After all, even those of us most intensely addicted to our smartphones still spend our lives in geophysical reality, and therein have a variety of other experiences, many of them mediated in one way or another. Maybe we don’t need special stand-alone social activities or components to marketing strategies…but rather a rethinking of operations and communications, taken together, as social behaviors? If we stopped talking about “social” and “digital” as if they were synonyms, it might really whack spending on consumer-facing technology platforms.

Prediction: Naw. The Social Media Industrial Complex took years to build, and it will continue to advocate successfully for more sign-ups and ways to get everyone to spend more time using its platforms (which make money therefrom, whether in outright development sales or that ad exploitation I noted above). Look for truly bold brands to do things like disband their social groups and embed them back into their marketing organizations or, even better, distribute them throughout their operations. Perhaps the best examples of marketing in 2013 will come from campaigns that aren’t described as “social?”

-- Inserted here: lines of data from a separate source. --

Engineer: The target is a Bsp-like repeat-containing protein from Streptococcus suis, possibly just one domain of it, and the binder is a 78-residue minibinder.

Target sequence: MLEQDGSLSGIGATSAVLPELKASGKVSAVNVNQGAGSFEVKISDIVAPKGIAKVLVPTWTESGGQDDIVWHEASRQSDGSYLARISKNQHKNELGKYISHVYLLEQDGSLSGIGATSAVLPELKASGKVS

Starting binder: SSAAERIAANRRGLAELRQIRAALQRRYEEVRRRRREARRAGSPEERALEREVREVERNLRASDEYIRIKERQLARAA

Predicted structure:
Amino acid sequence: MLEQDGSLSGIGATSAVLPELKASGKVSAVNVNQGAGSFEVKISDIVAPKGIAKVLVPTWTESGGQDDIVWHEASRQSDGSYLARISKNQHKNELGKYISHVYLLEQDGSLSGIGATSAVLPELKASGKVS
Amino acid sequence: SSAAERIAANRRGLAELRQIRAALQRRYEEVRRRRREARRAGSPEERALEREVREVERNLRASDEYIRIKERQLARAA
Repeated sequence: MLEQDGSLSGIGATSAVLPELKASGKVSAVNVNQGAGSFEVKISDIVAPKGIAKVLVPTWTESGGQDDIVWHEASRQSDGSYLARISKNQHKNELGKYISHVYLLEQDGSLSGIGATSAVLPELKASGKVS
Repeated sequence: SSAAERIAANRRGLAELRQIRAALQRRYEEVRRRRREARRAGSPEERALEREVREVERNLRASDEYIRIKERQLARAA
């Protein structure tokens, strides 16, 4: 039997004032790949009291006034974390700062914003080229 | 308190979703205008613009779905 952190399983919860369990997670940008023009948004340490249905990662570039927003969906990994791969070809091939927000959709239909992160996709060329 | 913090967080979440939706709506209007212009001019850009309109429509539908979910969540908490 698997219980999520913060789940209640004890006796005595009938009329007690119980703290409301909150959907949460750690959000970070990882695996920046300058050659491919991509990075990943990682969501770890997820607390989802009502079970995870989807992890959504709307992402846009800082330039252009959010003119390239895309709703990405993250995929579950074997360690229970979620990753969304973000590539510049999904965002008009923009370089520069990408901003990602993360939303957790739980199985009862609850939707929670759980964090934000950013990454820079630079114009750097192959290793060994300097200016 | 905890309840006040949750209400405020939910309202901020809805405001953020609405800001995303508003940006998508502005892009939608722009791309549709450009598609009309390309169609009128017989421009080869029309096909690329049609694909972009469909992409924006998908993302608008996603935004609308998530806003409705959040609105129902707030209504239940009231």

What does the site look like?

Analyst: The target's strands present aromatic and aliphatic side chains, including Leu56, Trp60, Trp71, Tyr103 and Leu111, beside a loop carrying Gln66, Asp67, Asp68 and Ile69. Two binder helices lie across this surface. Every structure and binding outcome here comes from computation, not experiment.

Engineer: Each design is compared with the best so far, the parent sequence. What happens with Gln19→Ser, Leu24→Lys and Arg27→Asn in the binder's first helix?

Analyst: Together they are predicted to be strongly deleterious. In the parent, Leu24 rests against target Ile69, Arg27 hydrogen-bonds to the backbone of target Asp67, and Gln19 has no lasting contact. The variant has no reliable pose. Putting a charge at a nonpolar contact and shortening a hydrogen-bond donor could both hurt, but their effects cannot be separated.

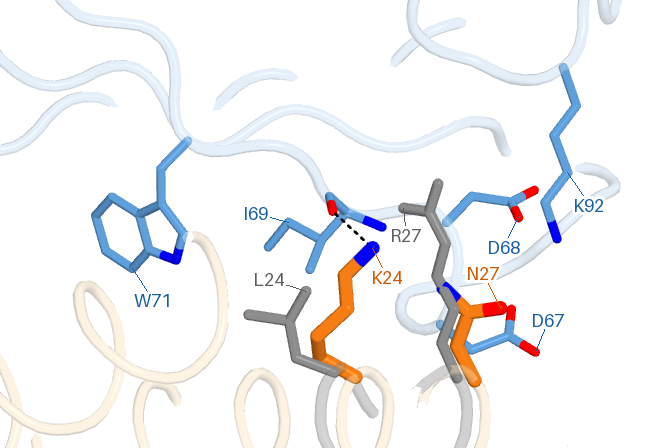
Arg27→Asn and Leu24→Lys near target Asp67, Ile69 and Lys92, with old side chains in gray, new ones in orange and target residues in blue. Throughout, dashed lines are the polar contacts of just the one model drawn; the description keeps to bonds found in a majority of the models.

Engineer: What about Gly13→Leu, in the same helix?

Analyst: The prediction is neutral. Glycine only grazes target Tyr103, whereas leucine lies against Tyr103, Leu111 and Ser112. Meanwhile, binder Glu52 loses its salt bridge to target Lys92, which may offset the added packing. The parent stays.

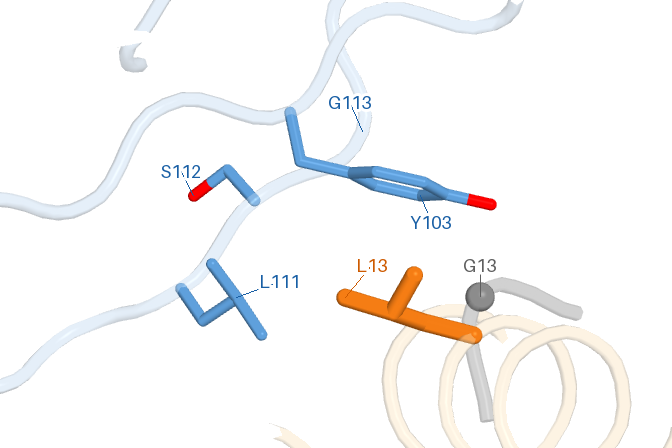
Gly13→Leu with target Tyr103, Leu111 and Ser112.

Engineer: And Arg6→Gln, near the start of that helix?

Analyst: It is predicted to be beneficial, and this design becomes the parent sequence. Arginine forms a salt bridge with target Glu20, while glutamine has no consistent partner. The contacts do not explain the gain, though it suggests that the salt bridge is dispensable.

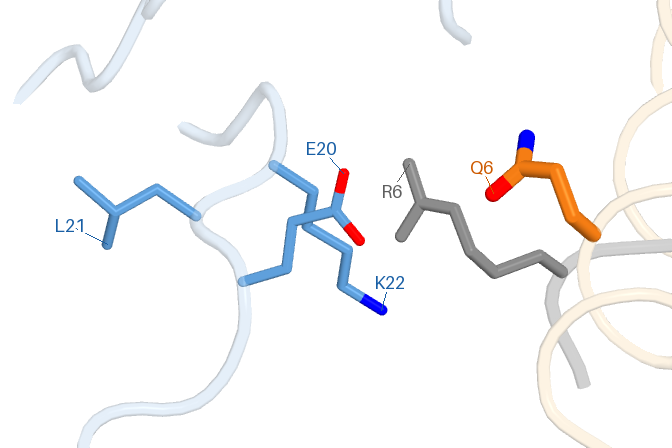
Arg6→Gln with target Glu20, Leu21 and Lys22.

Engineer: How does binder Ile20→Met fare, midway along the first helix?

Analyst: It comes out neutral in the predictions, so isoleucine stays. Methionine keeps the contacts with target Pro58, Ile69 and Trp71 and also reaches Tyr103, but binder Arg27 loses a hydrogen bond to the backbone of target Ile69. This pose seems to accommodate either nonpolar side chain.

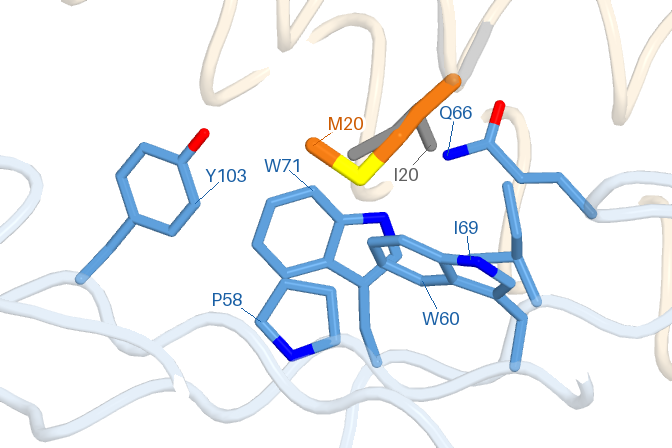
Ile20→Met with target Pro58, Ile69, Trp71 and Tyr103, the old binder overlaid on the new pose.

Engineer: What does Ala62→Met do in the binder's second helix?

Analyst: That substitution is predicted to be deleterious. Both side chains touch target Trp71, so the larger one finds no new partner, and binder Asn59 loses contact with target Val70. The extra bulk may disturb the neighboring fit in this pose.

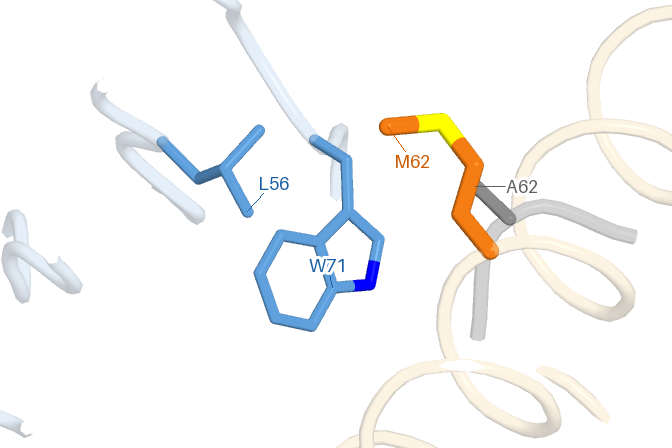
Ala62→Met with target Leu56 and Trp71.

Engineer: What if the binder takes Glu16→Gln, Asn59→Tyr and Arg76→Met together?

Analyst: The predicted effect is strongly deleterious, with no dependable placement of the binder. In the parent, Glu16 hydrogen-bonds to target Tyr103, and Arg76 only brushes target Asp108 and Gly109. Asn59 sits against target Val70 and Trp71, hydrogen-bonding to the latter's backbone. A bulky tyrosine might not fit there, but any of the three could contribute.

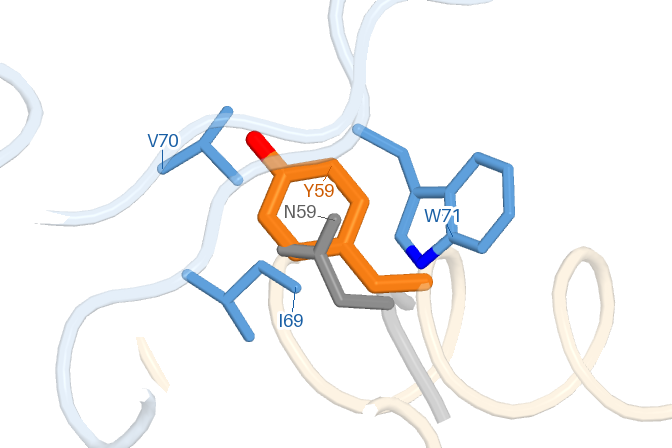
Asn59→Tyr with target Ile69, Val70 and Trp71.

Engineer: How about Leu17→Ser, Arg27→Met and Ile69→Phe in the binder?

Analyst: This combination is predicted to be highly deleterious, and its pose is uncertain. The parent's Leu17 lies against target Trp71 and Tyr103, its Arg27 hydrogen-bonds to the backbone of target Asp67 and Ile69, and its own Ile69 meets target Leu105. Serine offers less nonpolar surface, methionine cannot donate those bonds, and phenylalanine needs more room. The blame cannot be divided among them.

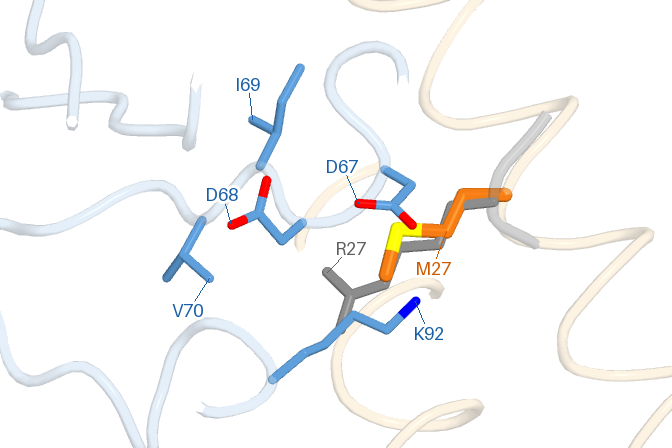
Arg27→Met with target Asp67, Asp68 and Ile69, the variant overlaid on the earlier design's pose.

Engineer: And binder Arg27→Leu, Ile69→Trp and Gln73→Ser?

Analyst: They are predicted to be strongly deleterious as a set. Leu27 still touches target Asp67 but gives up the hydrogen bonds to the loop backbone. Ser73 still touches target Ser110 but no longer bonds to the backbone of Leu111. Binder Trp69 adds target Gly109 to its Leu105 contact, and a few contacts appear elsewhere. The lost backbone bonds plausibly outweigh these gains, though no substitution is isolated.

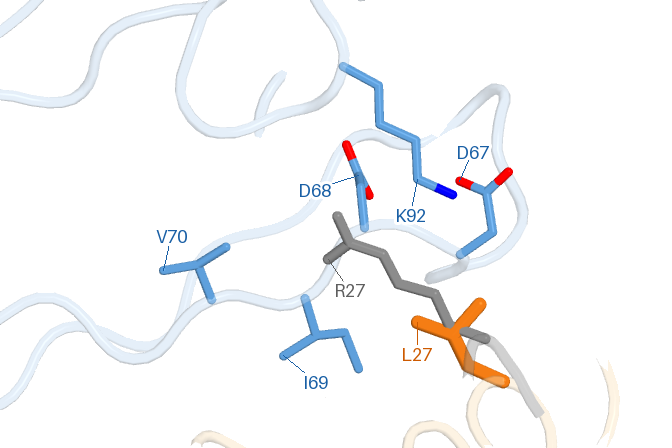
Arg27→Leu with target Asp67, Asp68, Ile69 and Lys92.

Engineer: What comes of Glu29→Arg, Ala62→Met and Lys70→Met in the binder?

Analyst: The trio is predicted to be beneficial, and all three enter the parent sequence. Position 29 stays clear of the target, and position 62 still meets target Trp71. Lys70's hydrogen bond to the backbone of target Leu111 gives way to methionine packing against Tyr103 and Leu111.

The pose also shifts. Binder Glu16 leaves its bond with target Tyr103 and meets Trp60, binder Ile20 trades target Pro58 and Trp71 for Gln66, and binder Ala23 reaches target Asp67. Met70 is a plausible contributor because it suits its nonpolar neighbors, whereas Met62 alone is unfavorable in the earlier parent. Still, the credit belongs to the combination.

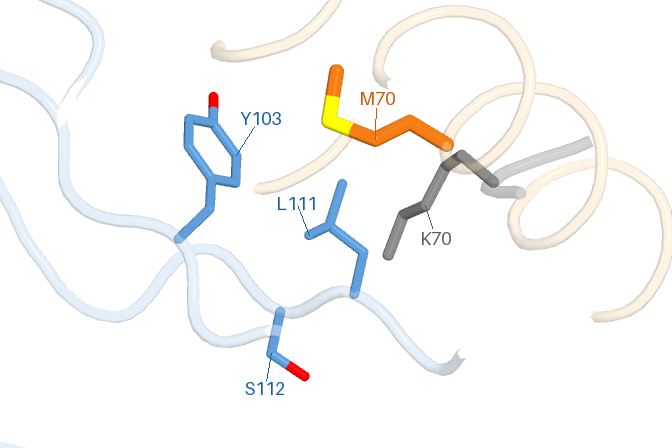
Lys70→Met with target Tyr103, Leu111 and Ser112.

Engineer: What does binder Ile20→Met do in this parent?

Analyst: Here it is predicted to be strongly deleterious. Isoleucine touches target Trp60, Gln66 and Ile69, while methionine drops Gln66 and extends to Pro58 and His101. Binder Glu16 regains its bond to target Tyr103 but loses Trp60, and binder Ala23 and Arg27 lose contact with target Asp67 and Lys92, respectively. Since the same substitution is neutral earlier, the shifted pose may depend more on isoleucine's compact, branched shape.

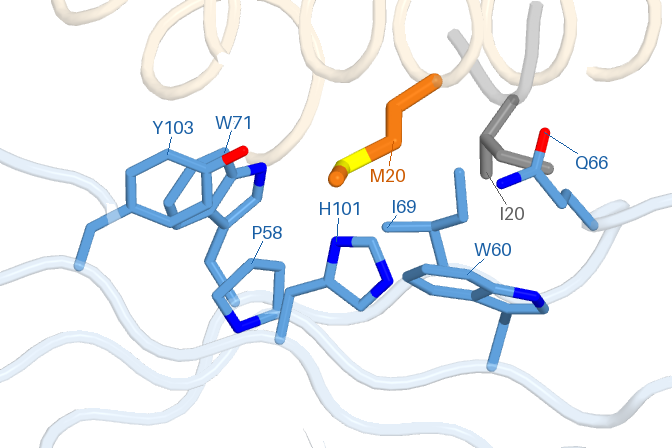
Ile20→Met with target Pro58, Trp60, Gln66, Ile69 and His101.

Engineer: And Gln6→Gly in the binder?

I truly believe that lots of what we observe isn’t really new as much as it is new to us.  Four hundred years ago, some kid wearing ruffles and an uncomfortable codpiece saw a new, unprecedented future filled with change emerging from the chaos of an open-air marketplace that today is a paved-over parking lot. He just didn’t have a blog to narrate it.

When we try to understand the function and implications of experiences like online communication, we risk missing deeper truths — and actionable observations — because we’re enamored with the uniqueness of our own experience. My predictions for 2013 will be less overt than apparent to those of us who keep on the lookout for hints of real change.

We’re not the first ones to seek such clues. Happy New Year!